James Ronal Reuel, or J.R.R., Tolkien is one of the best-loved British writers of the 20th century. His main works, The Hobbit and The Lord of The Rings have been celebrated for decades, and translated into many languages. The film version of The Lord of The Rings directed by Peter Jackson has created more interest into the author's background.
J.R.R. Tolkien was born in South Africa, in 1892. His father died when he was only three, and the family relocated to the West Midlands section of England. Early on, Tolkien demonstrated an amazing aptitude for learning languages, mastering Greek and Latin in his early teens. Of particular importance was his mastery of Finnish, which later would greatly influence the Elven language, Quenya.
While Tolkien initially attended college at Oxford, he changed his emphasis to English Literature, and attained an Arts Degree in 1915. He also, met his future wife Edith Bratt. When she converted to Catholicism, the two were married. They had four children, to whom the writer often told his many stories.

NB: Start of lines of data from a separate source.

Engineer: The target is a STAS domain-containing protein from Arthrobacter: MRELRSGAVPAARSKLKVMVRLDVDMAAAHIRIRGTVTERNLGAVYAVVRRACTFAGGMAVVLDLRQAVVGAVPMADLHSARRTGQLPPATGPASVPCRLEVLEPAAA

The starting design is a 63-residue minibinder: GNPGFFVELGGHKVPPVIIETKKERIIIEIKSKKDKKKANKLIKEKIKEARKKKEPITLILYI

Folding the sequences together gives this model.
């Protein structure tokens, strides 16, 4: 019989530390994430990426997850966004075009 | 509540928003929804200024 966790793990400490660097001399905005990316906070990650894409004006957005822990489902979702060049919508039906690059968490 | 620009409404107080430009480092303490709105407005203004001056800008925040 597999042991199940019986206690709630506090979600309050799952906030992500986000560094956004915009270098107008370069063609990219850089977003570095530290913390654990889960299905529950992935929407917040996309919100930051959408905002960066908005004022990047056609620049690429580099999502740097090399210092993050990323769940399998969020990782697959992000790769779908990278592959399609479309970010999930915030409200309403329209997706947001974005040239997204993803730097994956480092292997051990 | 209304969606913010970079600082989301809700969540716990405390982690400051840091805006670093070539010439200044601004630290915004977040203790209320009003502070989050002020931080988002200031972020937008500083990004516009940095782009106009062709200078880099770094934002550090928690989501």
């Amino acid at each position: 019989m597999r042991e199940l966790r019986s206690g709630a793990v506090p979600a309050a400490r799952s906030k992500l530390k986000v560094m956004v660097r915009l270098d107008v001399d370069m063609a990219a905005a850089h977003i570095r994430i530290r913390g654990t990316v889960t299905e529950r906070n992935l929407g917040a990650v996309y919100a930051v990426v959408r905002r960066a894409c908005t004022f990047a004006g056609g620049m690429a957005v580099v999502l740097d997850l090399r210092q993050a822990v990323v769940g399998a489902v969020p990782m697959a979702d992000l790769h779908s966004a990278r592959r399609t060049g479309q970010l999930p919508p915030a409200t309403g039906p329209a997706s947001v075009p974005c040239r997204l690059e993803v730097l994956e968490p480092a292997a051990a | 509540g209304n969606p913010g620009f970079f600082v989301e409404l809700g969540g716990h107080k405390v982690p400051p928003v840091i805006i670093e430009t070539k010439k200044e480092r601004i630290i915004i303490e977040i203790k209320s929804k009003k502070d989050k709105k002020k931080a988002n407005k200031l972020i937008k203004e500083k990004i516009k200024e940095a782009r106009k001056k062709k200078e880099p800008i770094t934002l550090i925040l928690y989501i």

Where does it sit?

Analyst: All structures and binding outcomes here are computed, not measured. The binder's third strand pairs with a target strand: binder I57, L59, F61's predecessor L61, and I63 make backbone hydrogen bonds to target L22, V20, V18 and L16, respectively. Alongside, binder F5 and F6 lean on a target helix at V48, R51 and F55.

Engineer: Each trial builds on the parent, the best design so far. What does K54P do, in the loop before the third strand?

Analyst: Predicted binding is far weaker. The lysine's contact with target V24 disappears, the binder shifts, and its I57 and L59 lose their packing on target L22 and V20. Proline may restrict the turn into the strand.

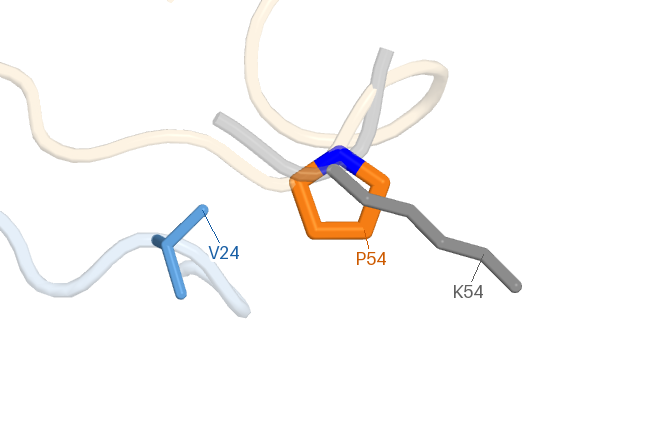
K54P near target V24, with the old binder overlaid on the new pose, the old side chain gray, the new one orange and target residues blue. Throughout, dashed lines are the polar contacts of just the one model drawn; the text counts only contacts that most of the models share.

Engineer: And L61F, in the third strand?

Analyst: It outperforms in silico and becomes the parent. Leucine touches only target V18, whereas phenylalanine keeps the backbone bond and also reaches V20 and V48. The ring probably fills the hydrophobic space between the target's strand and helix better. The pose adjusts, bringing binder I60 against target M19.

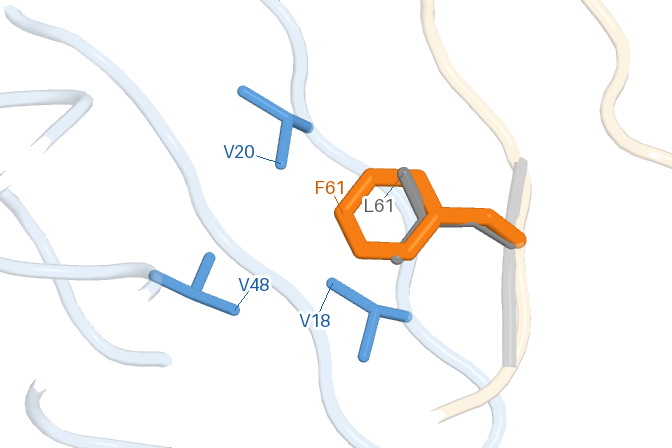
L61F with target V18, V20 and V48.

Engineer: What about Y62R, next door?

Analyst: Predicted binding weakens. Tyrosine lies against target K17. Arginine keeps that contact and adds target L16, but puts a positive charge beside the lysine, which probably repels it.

While at college, Tolkien had already begun to work on original poetry and had begun to invent Quenya. Upon graduation, he enlisted in the British Army. Many believe that the depictions of war in The Lord of the Rings were greatly influenced by his time spent in the trenches of France. Tolkien hated this interpretation and refuted it, but close scholarship of his writings to his wife during the time definitely suggests similarities.
After the WWI, Tolkien became associate professor at Leed’s college. As he taught, he continued to work on stories and translations. His most noted translations were of long poems of the West Midland Dialect, quite distinct from other forms of Middle English. His translation of Sir Gawain and the Green Night is still considered by many to be an excellent verse translation.

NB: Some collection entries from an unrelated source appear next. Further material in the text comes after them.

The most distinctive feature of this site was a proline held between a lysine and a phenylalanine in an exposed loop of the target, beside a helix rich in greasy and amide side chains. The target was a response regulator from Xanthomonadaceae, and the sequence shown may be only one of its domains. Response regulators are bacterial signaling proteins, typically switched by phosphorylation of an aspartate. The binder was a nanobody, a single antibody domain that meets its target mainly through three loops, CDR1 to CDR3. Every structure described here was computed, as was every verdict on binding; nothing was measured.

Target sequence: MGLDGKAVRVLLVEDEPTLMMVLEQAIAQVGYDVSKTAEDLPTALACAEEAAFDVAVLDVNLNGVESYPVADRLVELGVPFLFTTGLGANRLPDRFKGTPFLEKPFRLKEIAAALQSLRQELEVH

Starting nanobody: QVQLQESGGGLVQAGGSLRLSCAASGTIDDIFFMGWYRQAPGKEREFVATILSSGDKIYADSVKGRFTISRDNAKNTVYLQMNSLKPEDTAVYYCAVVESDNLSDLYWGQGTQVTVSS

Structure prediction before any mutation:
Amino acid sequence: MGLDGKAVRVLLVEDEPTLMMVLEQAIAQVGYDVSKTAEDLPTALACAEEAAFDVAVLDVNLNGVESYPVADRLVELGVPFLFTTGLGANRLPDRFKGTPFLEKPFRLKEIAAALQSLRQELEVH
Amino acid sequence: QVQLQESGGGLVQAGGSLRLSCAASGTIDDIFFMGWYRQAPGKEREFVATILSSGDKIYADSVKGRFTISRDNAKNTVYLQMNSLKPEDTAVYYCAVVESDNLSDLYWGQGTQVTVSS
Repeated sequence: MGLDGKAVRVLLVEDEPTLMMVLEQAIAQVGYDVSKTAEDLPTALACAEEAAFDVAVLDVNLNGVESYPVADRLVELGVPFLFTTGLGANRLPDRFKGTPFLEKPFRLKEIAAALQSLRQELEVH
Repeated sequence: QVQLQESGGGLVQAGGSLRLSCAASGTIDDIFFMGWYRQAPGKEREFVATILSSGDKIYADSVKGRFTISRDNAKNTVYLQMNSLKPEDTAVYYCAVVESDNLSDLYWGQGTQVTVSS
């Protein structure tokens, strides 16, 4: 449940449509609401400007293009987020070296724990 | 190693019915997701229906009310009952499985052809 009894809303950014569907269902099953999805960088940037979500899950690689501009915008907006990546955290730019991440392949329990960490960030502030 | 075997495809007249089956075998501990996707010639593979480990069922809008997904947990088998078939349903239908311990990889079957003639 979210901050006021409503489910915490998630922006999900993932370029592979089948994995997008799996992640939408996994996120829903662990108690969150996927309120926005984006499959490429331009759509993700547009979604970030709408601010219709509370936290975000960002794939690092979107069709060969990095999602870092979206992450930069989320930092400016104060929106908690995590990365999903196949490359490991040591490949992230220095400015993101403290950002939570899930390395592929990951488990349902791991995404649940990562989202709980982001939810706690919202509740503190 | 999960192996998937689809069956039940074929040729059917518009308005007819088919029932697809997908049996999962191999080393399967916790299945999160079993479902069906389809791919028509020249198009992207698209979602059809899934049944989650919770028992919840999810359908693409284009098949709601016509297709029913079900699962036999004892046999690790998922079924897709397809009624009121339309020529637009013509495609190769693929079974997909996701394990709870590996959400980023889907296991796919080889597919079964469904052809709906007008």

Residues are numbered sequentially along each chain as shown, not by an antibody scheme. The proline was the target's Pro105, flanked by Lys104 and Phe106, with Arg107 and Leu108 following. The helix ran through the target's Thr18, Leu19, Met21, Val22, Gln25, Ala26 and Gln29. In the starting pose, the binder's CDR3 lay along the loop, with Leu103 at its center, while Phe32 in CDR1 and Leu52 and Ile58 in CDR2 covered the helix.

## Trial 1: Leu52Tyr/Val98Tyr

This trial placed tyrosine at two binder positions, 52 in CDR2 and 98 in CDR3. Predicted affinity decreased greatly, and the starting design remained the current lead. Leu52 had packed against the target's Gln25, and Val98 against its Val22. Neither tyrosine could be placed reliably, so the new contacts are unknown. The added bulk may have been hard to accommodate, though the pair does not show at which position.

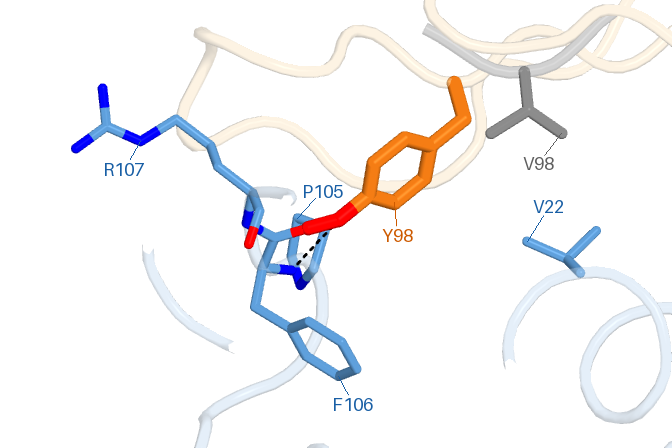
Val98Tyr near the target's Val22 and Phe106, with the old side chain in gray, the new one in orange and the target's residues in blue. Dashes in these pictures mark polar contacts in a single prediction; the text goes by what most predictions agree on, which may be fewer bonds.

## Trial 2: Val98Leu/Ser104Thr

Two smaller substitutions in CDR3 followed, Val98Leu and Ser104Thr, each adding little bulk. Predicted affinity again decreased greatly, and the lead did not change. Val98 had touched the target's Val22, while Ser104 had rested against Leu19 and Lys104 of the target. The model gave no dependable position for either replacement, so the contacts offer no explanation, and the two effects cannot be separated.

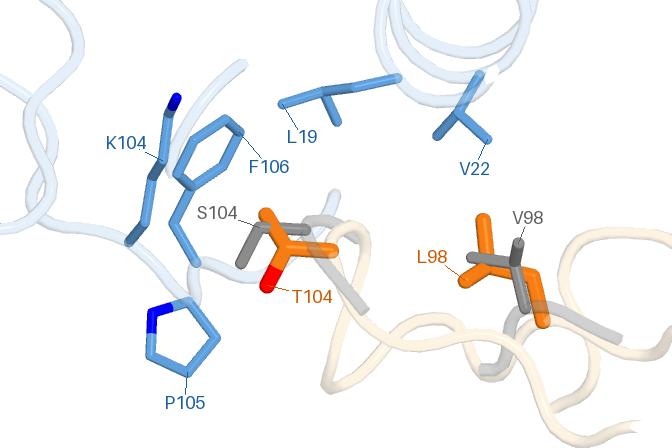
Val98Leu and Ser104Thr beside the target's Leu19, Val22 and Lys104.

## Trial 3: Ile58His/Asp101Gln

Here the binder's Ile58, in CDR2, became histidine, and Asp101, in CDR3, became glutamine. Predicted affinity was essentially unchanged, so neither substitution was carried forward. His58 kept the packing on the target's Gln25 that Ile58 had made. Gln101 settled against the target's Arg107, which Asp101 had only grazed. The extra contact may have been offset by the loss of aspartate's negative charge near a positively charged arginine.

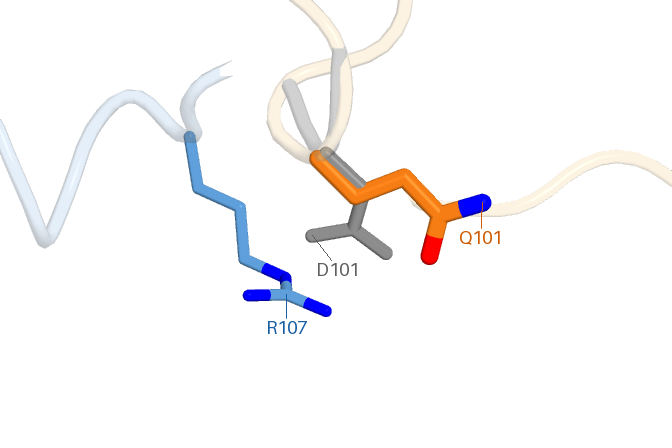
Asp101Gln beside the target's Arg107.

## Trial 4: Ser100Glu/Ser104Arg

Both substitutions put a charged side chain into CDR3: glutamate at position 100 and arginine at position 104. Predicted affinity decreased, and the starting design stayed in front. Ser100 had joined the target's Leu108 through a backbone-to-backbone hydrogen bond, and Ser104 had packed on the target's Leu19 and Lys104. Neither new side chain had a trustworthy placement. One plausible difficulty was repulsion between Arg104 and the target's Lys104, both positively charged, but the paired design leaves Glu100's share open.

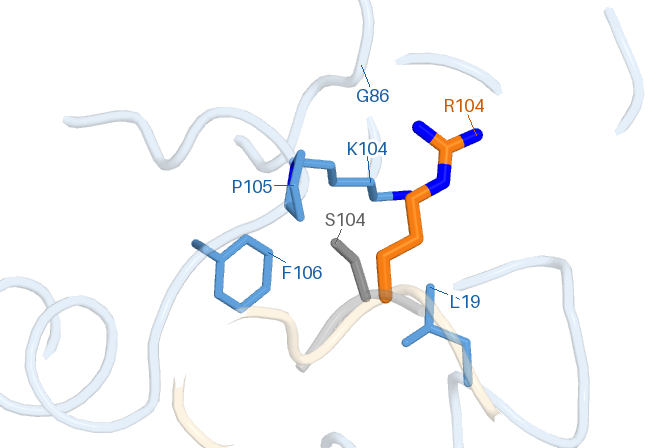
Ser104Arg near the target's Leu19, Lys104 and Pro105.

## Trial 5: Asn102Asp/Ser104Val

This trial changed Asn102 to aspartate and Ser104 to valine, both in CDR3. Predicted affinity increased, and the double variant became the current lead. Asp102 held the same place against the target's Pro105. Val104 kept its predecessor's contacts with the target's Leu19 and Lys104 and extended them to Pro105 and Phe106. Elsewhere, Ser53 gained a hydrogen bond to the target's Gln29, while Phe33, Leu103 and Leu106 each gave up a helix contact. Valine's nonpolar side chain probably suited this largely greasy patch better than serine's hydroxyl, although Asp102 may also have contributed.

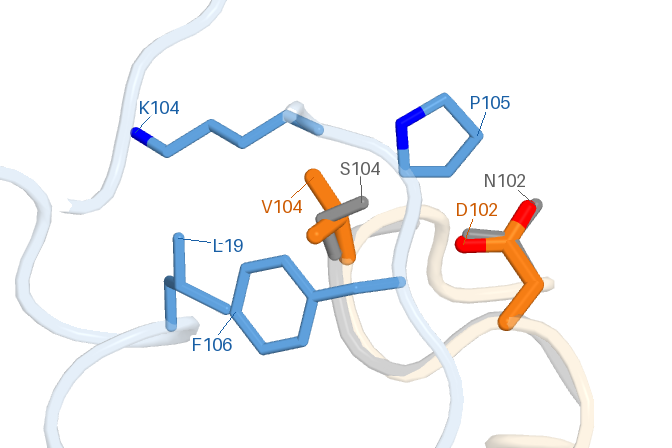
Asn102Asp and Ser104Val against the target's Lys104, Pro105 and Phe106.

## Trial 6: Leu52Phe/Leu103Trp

In 1925, he was awarded full professorship at Oxford. He founded a group called the Inklings, becoming friends with both C.S. Lewis, writer of the Narnia series, and Charles Williams. Through them, and through his children, Tolkien tested out his theories and ideas about hobbits, desiring to create a mythology for Britain, since most early mythology derived from either Norse or Norman sources.

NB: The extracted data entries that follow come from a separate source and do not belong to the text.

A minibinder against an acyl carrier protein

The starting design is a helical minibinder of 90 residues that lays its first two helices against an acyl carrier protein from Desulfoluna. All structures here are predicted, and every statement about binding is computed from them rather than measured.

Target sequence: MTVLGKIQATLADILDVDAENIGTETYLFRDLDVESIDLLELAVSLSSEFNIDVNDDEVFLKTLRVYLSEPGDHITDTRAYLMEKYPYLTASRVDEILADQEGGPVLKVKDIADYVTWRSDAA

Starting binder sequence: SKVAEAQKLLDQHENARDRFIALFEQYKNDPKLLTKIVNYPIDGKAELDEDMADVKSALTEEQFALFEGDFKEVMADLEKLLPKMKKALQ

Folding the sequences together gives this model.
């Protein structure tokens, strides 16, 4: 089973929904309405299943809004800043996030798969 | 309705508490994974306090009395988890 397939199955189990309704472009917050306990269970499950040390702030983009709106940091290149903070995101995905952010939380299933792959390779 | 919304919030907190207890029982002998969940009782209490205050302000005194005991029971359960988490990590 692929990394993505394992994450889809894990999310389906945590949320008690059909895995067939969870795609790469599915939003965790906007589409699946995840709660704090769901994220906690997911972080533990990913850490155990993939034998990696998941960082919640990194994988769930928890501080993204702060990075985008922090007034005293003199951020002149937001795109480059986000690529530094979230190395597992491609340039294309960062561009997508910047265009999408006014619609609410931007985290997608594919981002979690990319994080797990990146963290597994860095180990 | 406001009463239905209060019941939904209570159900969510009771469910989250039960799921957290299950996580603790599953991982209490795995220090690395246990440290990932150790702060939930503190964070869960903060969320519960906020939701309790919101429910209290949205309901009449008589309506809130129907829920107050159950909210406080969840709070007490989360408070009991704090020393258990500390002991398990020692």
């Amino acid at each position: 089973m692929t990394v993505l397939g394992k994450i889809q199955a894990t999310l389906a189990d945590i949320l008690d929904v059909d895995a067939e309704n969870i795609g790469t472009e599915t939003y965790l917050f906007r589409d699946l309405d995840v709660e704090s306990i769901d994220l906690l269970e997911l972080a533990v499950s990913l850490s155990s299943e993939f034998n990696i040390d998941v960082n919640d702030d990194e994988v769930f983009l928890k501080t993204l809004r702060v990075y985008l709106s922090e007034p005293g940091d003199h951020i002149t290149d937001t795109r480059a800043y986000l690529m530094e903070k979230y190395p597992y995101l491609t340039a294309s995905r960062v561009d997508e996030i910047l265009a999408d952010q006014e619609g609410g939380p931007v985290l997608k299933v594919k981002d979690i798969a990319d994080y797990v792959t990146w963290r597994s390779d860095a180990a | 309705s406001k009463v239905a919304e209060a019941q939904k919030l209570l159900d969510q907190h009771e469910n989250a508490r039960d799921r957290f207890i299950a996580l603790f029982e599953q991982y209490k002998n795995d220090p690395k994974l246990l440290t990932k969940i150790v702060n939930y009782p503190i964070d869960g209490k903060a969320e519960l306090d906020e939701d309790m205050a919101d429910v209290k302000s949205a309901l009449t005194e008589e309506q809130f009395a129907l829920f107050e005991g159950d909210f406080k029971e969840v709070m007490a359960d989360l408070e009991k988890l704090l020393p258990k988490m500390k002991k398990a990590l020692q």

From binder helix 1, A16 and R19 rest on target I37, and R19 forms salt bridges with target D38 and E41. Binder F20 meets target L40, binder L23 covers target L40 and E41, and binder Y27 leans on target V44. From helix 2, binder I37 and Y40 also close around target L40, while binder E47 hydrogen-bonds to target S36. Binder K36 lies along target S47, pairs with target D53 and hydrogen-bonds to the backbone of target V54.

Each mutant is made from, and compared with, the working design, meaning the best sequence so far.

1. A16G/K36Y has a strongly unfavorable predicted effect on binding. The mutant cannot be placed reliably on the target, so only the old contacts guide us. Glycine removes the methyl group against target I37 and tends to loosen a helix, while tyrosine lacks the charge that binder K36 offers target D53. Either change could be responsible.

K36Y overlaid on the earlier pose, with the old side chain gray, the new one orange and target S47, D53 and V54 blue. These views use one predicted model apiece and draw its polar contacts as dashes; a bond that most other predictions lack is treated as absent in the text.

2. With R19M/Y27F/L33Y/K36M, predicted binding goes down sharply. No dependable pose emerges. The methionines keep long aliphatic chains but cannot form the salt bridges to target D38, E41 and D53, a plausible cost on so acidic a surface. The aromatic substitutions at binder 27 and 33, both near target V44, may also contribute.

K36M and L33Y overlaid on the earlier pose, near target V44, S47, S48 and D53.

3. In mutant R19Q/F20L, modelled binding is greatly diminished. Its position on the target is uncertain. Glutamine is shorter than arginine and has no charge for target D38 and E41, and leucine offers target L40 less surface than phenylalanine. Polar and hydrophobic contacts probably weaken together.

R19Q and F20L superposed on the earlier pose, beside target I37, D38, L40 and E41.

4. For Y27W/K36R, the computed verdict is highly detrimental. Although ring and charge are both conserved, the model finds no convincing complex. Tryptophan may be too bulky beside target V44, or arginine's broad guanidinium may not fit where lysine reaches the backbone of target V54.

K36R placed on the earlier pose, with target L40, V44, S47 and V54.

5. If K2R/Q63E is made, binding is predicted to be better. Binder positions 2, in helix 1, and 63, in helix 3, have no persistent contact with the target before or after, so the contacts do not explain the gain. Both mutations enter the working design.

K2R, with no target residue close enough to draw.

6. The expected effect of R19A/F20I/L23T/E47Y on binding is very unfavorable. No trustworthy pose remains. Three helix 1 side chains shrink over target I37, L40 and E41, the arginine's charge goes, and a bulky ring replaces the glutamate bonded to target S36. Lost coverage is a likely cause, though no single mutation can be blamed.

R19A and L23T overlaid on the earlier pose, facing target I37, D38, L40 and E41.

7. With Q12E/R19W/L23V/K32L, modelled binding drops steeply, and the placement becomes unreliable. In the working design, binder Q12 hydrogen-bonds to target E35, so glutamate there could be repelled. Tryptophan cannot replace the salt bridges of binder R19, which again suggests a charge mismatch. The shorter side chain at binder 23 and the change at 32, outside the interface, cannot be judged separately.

While he continued to teach and contribute many scholarly articles to philology publications, he began work in earnest on The Hobbit . It was not finished or published until 1937. After initial success with The Hobbit, he submitted what he considered to be his finest work, The Silmarillion, which was not published until after his death. This rejection was a source of deep regret to Tolkien.
However, Tolkien was encouraged to write something akin to The Hobbit , and The Lord of the Rings took shape. He initially wished to publish the whole work together, but publishers divided into three books. Reviews of the publications in the 1950s were mixed, but did attract a British following.
The work came to public notice in the US in the 1960s, as a result of pirated copies being printed. It was often tied with the counterculture movements of the 60s, which gave Tolkien some distress. It did, however, evolve into the cult following of his work still very much present today.
The Lord of The Rings as product of over 20 years of scholarship, is noted particularly for its depth, and underlayering of entirely invented cultures and languages. It is relatable to many and typifies the “hero’s journey.” Not all fans are equally pleased with the recent film version. Changes in behavior or characters like Faramir are distressing.
Tolkien, as a devout Catholic, believed there were some incorruptible people, such as his character Faramir. In the book, Faramir never tries to take the ring from Frodo. Jackson changes to Faramir not only being tempted but also actually starting Frodo back to Osgiliath. Unfortunately, Jackson seems not to have held the same faith that provides the work with this childlike belief in the infinitely good.
J.R.R. Tolkien died in 1973, and though he made other literary endeavors they were not well received. Primarily, he wrote a few short tales that were not published until after his death. Through the work of his youngest son, Christopher, lovers of the writer finally had access to The Silmarillion, as well as were privileged to read other tales he wrote along the way to his greatest work.